PROJECT SUMMARY / ABSTRACT Heart failure, a leading cause of hospitalization and one of the primary driving forces behind rising healthcare costs, is a complex disease that is a result of the interplay among multiple genes in combination with lifestyle and environmental factors. Previous large-scale human genome-wide association studies to identify genetic variation underlying the heart failure disease spectrum have yielded limited insights. As part of my PhD thesis, we turned to a systems genetics resource, called the Hybrid Mouse Diversity Panel, to characterize cardiac structural and functional changes under chronic isoproterenol stress over 3 weeks. We identified Myh14 as a top candidate for left ventricular mass hypertrophy. Using a genetically modified Myh14 knockout mouse line, we validated Myh14 as a novel modifier gene for left ventricular hypertrophy secondary to chronic isoproterenol stimulation. This proposal describes a five-year mentored physician-scientist training program to further define the role of Myh14 in stress-induced cardiac remodeling. We hypothesize that Myh14 is a negative regulator of hypertrophy. Based on prioritization using systems genetics and experimental findings, we have outlined a series of molecular biology, cell biology, and mouse genetics approaches to test whether Myh14 deficiency leads to alteration in hypertrophic, Wnt/β-catenin and FOXO1 signaling. The proposed research will provide fundamental insights into how Myh14 modulates stress-induced cardiac remodeling and open a new understanding of how common genetic variation plays a role in stress-induced cardiac remodeling. The outlined program will allow the candidate to develop a mastery in the functional validation of novel candidate genes in cardiac remodeling using molecular biology, cell biology and mouse genetics techniques towards the long-term goal of understanding how genetic variation modifies cardiovascular disease in humans. The intensive research plan will allow the candidate to embark upon this research project, while having the necessary mentorship and support needed towards the goal of maturing into an independent investigator. The aims of this project are aligned with the major strategic goal of NIH and NHLBI to improve our understanding of the molecular and physiologic basis of health and disease.

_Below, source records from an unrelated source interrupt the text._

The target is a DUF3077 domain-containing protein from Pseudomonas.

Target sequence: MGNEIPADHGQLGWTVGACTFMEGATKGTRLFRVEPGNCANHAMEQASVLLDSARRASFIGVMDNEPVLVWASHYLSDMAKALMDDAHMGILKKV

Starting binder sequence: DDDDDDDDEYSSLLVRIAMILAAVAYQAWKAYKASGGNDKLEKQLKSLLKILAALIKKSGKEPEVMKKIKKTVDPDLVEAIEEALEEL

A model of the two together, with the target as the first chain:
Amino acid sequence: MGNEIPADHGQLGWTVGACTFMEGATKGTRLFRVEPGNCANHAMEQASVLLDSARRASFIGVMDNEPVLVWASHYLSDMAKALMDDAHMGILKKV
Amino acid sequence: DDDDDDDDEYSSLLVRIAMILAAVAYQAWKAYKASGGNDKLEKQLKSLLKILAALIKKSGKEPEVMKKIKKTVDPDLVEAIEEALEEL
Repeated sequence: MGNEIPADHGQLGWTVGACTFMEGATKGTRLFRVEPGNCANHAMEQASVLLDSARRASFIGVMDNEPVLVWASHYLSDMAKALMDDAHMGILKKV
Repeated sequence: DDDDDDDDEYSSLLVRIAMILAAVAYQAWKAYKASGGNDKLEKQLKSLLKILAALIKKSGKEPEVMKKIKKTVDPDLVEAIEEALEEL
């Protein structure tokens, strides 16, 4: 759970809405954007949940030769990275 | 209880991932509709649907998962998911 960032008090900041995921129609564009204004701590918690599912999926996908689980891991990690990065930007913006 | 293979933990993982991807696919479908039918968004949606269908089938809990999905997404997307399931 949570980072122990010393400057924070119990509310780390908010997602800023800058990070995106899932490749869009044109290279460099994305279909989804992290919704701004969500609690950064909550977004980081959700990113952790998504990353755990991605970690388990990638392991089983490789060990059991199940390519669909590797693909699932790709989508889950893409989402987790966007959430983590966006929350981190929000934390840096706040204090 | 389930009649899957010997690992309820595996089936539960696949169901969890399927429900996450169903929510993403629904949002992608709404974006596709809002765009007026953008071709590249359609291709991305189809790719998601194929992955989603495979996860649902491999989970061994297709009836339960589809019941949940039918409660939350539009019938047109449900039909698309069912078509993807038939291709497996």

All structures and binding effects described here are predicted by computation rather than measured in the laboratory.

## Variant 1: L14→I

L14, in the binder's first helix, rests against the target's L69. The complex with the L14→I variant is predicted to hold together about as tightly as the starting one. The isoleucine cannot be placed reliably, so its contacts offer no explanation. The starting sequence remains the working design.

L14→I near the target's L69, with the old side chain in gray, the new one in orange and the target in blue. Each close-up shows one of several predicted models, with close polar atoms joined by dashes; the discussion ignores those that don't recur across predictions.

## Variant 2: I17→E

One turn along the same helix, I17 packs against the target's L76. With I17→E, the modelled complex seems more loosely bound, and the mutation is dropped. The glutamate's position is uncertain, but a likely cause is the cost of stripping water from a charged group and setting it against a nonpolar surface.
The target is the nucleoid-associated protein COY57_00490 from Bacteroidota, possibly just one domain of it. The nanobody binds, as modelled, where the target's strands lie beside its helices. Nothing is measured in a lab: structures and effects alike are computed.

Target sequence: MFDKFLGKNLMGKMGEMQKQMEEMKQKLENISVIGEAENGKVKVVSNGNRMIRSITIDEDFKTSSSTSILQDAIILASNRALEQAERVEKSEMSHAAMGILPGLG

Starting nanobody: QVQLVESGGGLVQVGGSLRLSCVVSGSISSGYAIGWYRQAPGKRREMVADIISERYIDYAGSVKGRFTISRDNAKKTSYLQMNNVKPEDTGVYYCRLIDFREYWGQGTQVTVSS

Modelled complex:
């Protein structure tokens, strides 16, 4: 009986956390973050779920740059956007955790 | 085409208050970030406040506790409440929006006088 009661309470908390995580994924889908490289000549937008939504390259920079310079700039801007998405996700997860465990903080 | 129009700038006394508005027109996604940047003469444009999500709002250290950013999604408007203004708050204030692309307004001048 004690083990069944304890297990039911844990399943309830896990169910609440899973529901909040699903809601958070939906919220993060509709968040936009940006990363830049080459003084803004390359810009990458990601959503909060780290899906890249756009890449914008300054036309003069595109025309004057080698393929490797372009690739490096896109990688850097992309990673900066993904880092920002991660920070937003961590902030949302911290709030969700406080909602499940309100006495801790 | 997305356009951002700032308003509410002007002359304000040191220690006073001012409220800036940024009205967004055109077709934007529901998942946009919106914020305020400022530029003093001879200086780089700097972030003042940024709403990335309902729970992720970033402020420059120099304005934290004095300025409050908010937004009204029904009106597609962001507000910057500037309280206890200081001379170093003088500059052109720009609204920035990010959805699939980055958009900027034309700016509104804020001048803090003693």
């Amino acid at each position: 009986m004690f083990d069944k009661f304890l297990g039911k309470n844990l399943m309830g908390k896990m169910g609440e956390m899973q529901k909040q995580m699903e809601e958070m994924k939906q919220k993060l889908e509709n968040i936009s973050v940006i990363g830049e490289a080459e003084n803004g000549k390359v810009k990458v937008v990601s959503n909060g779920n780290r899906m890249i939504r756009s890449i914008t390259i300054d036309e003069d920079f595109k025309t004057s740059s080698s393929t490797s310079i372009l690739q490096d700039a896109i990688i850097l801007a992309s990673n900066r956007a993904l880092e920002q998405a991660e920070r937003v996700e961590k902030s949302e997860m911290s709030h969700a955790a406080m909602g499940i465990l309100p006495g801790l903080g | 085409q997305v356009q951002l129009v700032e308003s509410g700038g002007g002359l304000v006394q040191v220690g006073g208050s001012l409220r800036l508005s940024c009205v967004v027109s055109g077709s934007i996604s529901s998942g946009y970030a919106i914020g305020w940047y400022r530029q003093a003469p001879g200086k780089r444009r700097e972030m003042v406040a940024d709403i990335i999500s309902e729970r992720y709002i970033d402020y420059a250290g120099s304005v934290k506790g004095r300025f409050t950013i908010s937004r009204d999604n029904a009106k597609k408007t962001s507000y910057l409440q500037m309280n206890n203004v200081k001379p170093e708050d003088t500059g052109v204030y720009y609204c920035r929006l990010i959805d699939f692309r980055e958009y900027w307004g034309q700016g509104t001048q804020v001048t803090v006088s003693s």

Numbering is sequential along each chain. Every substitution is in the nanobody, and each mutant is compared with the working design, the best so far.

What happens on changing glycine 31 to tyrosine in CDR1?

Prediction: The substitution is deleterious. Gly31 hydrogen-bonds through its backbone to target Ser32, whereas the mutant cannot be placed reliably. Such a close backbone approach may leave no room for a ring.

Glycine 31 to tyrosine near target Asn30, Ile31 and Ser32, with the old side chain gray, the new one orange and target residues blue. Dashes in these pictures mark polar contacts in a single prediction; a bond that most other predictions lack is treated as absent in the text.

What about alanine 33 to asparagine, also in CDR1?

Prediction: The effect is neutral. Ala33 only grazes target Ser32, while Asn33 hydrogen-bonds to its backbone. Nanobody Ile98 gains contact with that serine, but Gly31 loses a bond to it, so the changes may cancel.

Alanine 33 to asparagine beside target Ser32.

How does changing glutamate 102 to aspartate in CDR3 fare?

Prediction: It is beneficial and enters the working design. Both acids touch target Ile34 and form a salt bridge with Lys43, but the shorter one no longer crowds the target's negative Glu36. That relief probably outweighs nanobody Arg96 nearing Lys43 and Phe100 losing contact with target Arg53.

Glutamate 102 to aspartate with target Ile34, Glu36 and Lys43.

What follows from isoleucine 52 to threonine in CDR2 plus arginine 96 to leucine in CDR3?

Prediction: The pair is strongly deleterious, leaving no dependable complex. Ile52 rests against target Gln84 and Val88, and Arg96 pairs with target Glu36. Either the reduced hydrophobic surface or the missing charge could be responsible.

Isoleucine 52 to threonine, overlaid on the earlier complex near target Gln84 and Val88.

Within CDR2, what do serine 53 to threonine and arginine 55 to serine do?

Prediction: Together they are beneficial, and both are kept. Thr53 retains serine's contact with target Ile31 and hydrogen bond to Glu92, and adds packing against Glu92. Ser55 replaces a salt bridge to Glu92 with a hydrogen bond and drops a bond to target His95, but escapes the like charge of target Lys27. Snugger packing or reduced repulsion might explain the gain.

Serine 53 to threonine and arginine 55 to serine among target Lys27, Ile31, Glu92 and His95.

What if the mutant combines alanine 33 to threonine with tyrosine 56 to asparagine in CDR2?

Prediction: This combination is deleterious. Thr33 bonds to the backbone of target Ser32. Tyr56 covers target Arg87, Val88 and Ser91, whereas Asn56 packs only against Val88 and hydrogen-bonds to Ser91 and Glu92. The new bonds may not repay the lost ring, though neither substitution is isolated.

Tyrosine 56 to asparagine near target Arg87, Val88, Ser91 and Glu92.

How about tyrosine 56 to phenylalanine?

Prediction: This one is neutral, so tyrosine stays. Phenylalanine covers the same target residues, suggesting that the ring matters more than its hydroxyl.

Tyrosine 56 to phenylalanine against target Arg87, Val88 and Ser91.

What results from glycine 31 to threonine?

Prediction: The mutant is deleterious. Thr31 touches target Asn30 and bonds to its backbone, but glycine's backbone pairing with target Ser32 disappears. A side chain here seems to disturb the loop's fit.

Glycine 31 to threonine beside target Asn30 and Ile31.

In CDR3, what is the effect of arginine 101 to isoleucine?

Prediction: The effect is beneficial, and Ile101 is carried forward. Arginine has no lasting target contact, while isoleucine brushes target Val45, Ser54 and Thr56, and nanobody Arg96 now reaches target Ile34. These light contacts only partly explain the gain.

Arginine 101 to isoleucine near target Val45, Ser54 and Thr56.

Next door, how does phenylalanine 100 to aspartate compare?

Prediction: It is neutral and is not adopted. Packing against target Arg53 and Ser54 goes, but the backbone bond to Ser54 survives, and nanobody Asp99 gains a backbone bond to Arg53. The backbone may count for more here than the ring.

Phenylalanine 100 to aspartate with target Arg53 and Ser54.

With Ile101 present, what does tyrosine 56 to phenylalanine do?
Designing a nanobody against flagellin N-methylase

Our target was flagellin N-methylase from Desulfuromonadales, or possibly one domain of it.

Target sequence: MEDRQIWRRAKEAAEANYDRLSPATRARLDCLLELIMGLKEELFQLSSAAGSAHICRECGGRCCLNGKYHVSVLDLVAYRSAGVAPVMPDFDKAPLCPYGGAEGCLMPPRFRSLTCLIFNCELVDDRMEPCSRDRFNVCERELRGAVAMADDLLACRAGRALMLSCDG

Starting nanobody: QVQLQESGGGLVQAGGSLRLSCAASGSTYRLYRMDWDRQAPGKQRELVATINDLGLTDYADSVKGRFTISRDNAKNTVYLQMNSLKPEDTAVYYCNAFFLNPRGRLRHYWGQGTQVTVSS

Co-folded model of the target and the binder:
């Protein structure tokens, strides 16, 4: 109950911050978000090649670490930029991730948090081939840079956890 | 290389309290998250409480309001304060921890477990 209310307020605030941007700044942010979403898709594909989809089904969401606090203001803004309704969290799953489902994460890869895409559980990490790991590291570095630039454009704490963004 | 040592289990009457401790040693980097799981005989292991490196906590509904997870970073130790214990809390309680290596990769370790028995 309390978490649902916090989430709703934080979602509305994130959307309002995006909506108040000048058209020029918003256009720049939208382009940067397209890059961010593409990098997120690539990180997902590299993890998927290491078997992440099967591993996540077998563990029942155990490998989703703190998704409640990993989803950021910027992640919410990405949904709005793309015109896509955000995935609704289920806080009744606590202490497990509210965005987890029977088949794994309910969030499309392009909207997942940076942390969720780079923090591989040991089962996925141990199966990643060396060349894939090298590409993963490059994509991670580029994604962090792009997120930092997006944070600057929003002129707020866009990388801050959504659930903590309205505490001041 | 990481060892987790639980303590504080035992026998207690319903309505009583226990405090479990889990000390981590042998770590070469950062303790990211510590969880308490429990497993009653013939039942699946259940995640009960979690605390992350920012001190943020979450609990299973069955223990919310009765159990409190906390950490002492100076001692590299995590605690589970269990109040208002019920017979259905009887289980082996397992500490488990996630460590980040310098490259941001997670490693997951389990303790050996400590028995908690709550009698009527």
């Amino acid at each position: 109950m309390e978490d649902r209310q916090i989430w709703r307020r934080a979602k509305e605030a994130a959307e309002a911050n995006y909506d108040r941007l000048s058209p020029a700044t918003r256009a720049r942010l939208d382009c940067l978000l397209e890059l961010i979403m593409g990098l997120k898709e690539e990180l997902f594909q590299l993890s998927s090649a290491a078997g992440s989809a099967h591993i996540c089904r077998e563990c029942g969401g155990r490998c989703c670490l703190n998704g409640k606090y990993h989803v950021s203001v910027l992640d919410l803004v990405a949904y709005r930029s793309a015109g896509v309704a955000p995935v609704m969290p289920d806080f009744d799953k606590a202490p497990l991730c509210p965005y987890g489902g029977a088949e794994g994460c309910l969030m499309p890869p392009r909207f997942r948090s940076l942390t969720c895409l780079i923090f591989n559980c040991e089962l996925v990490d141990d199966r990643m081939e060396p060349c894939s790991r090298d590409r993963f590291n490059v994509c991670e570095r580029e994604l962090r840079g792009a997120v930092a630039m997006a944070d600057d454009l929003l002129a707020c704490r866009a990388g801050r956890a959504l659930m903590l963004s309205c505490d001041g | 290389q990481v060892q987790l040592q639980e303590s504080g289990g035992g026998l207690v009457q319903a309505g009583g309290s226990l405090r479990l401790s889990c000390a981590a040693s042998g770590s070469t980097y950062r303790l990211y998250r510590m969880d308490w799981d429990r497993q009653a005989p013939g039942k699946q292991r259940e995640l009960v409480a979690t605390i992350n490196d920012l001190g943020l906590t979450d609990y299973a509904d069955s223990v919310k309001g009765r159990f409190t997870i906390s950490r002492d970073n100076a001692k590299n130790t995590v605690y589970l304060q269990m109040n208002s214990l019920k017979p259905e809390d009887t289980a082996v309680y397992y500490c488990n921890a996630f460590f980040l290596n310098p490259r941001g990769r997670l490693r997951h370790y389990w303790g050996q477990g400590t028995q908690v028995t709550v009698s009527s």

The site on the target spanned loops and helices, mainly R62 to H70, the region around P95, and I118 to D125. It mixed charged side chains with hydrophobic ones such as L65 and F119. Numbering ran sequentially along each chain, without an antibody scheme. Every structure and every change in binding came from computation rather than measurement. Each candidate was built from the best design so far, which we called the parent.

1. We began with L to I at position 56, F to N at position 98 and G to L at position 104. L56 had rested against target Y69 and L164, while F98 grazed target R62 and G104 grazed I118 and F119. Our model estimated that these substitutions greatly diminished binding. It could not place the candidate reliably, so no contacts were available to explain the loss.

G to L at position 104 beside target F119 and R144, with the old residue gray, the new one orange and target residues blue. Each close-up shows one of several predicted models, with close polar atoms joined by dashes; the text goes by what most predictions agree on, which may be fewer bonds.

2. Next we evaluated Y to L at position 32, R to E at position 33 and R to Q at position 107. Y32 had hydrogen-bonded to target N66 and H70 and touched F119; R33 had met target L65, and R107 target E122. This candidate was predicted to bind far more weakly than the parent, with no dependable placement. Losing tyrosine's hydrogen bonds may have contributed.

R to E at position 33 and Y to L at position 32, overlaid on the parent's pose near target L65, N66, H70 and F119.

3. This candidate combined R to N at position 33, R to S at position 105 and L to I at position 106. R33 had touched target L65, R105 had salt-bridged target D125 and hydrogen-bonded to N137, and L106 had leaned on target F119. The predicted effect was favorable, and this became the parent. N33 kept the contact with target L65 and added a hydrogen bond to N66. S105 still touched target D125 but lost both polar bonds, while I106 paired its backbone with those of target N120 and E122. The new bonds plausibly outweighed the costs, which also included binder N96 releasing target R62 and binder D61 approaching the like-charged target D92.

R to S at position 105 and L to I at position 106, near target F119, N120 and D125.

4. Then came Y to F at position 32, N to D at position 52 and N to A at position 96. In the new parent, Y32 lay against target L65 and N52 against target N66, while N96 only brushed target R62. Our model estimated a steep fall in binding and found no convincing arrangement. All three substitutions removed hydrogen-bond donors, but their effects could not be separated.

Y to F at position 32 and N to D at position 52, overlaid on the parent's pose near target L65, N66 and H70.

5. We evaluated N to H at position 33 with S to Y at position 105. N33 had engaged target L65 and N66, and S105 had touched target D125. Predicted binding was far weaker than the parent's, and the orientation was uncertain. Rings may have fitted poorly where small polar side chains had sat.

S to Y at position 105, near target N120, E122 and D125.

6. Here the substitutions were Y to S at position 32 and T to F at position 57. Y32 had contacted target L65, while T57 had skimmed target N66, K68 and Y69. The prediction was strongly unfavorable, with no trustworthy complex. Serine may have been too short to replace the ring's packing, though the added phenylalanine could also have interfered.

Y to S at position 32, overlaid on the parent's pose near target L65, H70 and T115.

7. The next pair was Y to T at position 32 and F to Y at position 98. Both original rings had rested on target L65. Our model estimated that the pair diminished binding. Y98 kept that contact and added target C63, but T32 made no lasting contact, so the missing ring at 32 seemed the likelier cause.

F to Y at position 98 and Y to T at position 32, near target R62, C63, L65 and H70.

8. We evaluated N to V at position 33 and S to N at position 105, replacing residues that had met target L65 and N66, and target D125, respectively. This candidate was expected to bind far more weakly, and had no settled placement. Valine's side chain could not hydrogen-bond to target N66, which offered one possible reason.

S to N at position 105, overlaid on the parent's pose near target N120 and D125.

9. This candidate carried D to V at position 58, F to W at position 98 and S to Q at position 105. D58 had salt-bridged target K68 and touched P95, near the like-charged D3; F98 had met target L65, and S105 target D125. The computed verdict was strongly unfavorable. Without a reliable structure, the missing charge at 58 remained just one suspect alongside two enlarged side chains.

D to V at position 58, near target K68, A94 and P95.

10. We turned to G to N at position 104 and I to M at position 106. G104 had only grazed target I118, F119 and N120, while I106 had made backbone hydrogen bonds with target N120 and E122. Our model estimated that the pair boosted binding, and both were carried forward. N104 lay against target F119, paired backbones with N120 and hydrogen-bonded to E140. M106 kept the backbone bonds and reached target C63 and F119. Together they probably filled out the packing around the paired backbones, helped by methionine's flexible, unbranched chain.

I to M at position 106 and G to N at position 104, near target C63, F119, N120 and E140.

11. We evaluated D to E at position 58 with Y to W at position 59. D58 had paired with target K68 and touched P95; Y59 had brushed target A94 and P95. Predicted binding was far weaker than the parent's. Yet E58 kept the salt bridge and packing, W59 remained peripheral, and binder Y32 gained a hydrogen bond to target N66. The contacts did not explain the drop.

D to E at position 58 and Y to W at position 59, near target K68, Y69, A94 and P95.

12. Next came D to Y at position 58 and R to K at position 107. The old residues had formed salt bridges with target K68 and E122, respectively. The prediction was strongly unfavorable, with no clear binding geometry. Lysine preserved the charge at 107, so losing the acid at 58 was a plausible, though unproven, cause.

项目摘要 /摘要 心力衰竭，住院的主要原因，以及医疗保健崛起的主要动力之一 成本是一种复杂的疾病，是多个基因与生活方式结合的相互作用的结果 和环境因素。以前的大型人类基因组关联研究以鉴定遗传 心力衰竭疾病频谱的变异产生了有限的见解。作为我博士学位论文的一部分， 我们转向了一个系统的遗传资源，称为混合小鼠多样性面板，以表征心脏 在3周内，慢性异丙肾上腺素应激下的结构和功能变化。我们将MYH14确定为 左心室质量肥大的最高候选者。使用转基因的MYH14敲除鼠标线， 我们验证了MYH14作为继发于慢性异丙肾上腺素的左心室肥大的新型修饰剂基因 刺激。 该提案描述了一项为期五年的身体科学家培训计划，以进一步定义 MYH14在压力引起的心脏重塑中。我们假设MYH14是 肥大。基于使用系统遗传学和实验发现的优先级，我们概述了一个 一系列分子生物学，细胞生物学和小鼠遗传学方法测试MYH14缺乏症是否缺乏 导致肥厚，Wnt/β-catenin和FoxO1信号的改变。拟议的研究将提供 关于MYH14如何调节压力引起的心脏重塑的基本见解并打开新的 了解常见遗传变异如何在压力诱导的心脏重塑中起作用。 概述的程序将使候选人能够在新颖的功能验证中掌握掌握 使用分子生物学，细胞生物学和小鼠遗传学技术的心脏重塑中的候选基因 朝着了解遗传变异如何改变人类心血管疾病的长期目标。 密集的研究计划将使候选人能够启动该研究项目，同时拥有 为了将目标置于独立研究者的目标所需的必要精神和支持。这 该项目的目标与NIH和NHLBI的主要战略目标保持一致，以提高我们对 健康和疾病的分子和生理基础。